阮绵绵想,毛主席的气魄摆在这,难怪萧月会如此激动。
“皇上驾到……”突如其来的通传声,让两人都措手不及,萧月的第一反应是将词稿收起来,这篇词稿若是被皇帝看到,一定会引起轩然大波。
只可惜,皇帝的速度太快,内监声音刚落,他已经走了进来,伴随着爽朗的笑声,“月儿……绵儿……”
阮绵绵和萧月赶紧行礼,“参见父皇……”
萧月死死拽着纸稿要揉进手心,皇帝已经走过来,扶起他,“月儿有伤就不必行礼了。”
目光很自然落到他手上的词稿,笑道:“月儿在写字还是画画,朕看看。”
萧月递上去,心知逃不过了,只等皇帝的反应。
阮绵绵的心也揪在一起,那篇词稿,如果皇帝是个有心之人,一定会觉得有谋反之意。
皇帝将宣纸摊开,细细看了一遍,每个字都看地清清楚楚。
他的神情,由愤怒转为惊讶,眉头渐渐蹙紧,又舒散开,抬眼望着阮绵绵,眼中多了几分耐人寻味的神色,还有……杀意。
“这首词,是你写的?”皇帝扬起来,大步流星地坐到案桌前,摊开在桌上。
阮绵绵老实地点了点头,皇帝竟然笑了起来,然后说了一句非常有深意的话,“不愧是贺兰将军的女儿。”
阮绵绵有些懂又有些不懂,皇帝已经将宣纸收起,折叠起来,放进了自己的衣袖中,“这篇词,朕非常喜欢,送给朕珍藏可好?”

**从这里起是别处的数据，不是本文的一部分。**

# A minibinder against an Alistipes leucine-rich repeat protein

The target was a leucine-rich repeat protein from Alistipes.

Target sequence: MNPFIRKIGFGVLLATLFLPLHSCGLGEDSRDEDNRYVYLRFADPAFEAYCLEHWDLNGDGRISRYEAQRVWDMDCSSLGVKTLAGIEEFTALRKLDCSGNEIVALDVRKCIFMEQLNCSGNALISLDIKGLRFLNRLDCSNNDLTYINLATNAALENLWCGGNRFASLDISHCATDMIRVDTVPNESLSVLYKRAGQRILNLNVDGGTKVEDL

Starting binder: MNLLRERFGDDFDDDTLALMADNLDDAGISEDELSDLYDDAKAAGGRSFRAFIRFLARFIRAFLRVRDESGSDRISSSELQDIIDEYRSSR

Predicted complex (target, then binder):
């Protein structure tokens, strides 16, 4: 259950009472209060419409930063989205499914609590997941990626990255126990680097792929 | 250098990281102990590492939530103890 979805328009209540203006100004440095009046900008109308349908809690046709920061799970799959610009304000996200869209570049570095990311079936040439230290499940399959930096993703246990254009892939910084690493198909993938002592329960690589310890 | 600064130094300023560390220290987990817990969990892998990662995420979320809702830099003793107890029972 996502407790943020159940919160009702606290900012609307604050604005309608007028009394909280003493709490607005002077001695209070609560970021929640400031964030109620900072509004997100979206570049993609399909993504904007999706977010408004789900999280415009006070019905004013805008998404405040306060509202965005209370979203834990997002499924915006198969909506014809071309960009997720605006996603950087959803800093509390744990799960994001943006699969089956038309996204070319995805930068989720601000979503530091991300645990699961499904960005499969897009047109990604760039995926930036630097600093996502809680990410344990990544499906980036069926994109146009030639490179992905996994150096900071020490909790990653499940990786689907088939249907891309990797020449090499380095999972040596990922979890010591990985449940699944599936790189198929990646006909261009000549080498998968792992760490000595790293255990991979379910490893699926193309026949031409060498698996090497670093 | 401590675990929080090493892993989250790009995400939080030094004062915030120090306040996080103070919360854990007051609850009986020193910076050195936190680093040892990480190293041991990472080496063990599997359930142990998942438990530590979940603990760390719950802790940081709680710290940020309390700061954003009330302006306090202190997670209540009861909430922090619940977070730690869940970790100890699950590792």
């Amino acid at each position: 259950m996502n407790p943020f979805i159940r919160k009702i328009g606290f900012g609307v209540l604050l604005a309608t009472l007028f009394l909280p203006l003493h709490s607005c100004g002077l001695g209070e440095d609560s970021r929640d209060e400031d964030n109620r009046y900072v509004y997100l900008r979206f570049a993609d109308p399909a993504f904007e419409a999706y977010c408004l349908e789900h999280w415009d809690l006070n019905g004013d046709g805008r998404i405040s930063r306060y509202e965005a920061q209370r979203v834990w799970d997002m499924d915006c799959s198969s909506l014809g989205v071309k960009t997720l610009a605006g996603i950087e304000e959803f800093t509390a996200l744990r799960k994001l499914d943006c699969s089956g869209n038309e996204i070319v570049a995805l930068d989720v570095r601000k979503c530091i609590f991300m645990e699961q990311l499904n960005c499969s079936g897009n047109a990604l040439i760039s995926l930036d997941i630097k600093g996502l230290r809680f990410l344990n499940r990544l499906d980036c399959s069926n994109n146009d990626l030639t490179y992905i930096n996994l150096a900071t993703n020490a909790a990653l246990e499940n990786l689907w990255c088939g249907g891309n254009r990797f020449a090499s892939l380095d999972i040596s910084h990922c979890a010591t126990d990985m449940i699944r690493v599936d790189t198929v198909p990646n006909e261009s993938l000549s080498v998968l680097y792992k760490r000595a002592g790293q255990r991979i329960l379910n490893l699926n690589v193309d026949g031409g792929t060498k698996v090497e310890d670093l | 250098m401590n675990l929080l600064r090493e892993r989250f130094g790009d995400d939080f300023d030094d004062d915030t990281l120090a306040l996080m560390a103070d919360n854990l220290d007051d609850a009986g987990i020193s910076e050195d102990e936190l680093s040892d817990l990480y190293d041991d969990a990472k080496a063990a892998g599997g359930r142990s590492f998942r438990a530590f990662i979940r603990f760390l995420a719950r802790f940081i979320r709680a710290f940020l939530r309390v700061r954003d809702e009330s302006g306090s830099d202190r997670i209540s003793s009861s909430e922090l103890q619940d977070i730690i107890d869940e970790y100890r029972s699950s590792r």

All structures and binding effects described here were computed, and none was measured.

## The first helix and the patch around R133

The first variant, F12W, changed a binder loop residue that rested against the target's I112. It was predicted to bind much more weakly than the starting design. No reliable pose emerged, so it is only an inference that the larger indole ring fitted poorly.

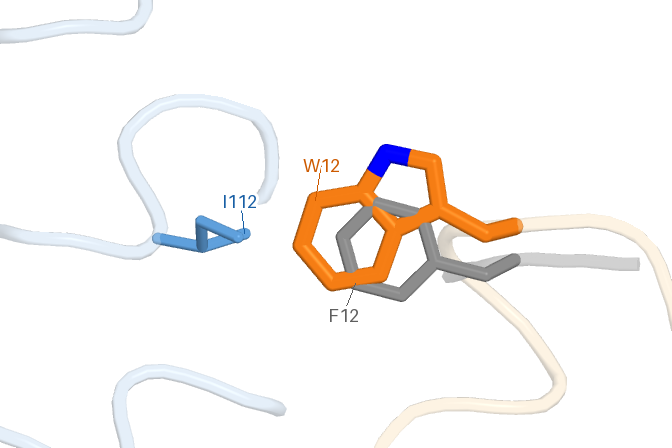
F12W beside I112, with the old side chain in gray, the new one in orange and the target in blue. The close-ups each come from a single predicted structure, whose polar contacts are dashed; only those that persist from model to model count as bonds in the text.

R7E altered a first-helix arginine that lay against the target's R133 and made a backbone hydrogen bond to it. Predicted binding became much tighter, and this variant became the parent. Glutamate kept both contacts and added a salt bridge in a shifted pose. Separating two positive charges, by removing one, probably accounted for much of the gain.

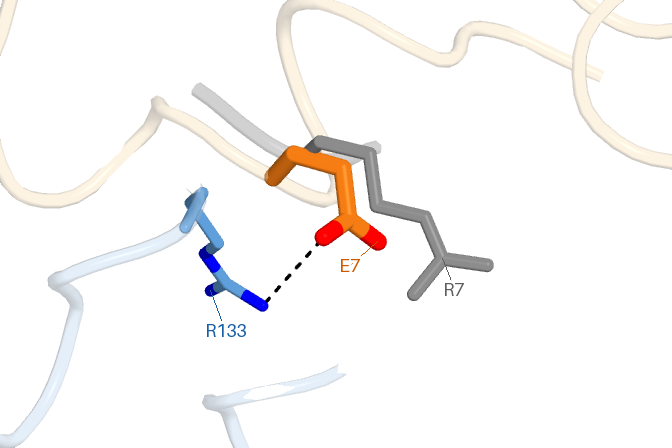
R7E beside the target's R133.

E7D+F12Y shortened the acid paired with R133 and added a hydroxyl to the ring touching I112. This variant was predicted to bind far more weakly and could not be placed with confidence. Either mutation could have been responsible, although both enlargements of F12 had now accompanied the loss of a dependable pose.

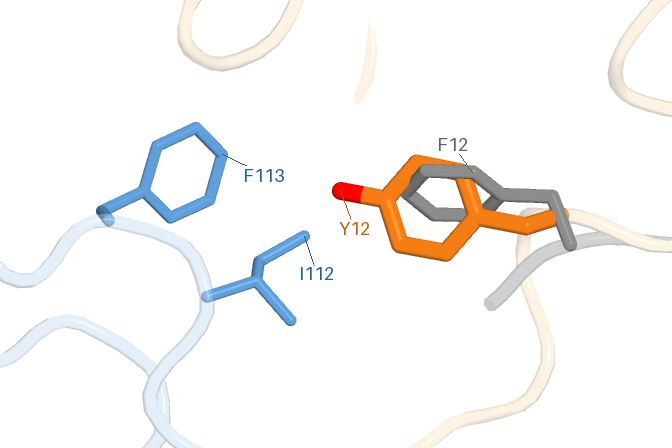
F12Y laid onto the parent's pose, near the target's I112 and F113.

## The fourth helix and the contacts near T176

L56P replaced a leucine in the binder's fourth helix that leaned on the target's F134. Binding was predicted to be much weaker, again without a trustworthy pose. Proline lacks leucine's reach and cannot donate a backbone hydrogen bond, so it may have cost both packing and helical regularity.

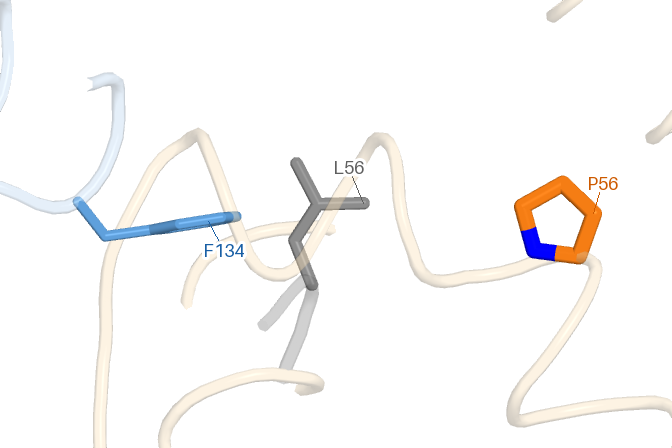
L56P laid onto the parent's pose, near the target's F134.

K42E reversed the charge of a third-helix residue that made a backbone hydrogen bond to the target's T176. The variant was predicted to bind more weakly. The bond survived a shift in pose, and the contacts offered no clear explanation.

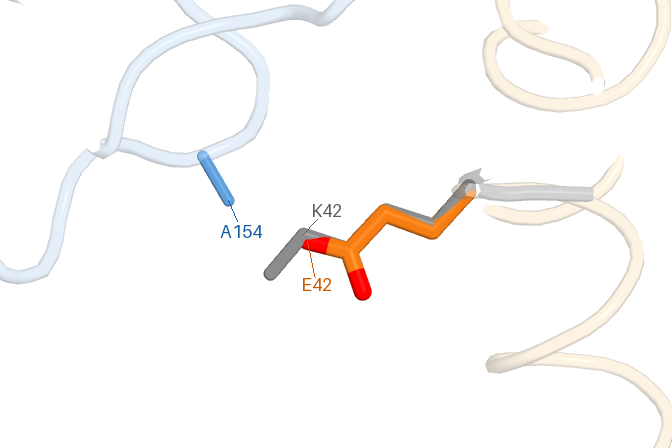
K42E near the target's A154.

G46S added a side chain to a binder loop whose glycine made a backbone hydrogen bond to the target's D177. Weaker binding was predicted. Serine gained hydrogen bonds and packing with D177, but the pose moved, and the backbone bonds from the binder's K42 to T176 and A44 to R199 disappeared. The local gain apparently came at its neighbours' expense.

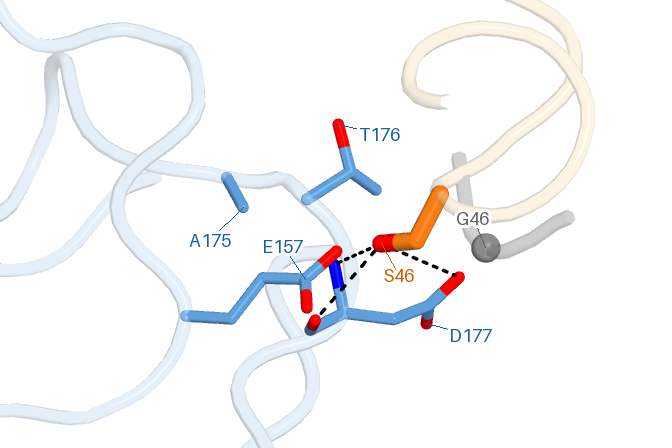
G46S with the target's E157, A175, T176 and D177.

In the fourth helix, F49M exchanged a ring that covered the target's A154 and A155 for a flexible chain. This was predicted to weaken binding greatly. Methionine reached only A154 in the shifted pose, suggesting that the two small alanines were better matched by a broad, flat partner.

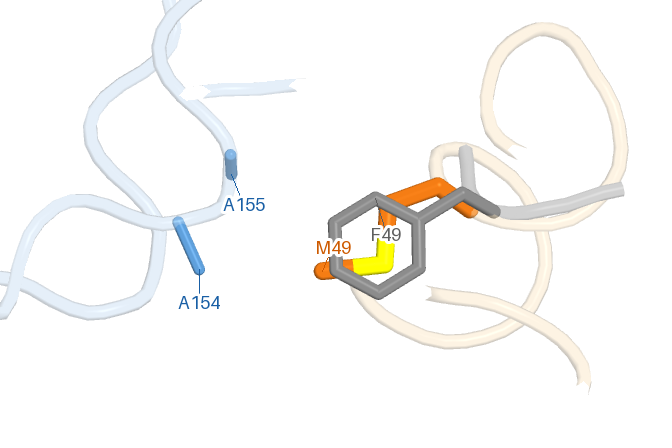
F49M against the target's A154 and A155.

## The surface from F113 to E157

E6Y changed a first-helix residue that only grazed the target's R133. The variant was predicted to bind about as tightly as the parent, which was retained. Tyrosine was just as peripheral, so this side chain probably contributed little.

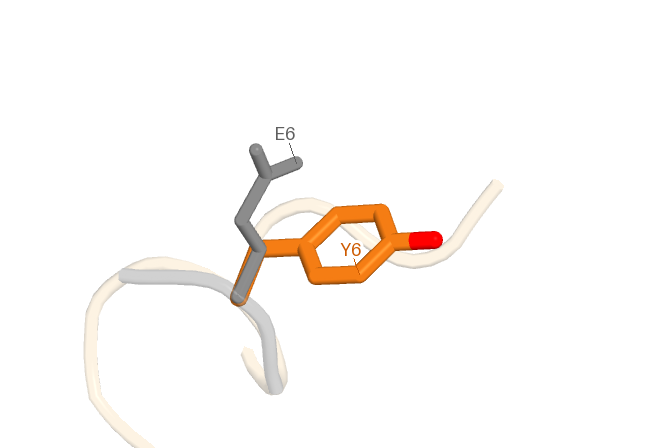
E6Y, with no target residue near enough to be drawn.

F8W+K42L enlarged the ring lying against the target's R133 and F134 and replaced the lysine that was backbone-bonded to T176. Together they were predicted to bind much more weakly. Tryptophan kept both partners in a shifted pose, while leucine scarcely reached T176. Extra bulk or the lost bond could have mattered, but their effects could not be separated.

他的动作已经把词稿收了进去,阮绵绵敢说不嘛,所以她又只能很老实地点点头。
皇帝大笑,从位置上起来,走到萧月身边,询问他的伤势,“过两天,雪花和容澈就要完婚了,你这个做哥哥的自然要到场,怎么样,到时候行不行?”他拍了拍萧月另一边没有受伤的肩头,仿佛在说,男子汉大丈夫,有伤也要挺过去。
萧月看了一眼阮绵绵,继而回道:“没有问题,儿臣一定到场。”
阮绵绵尴尬地站在一旁,皇帝已经向她走来,“绵儿也一定要去,两个都算是你的亲人。”
阮绵绵不想答应,亲眼看着容澈和雪花举行婚礼,还有比这更痛苦的吗?
萧月过来搂着她的肩膀,帮她回应,“那是当然,儿臣会带着她一起去的。”
阮绵绵抬眸望着他,突然读懂了他的意思,萧月,你是想让我对容澈,彻底死心吗?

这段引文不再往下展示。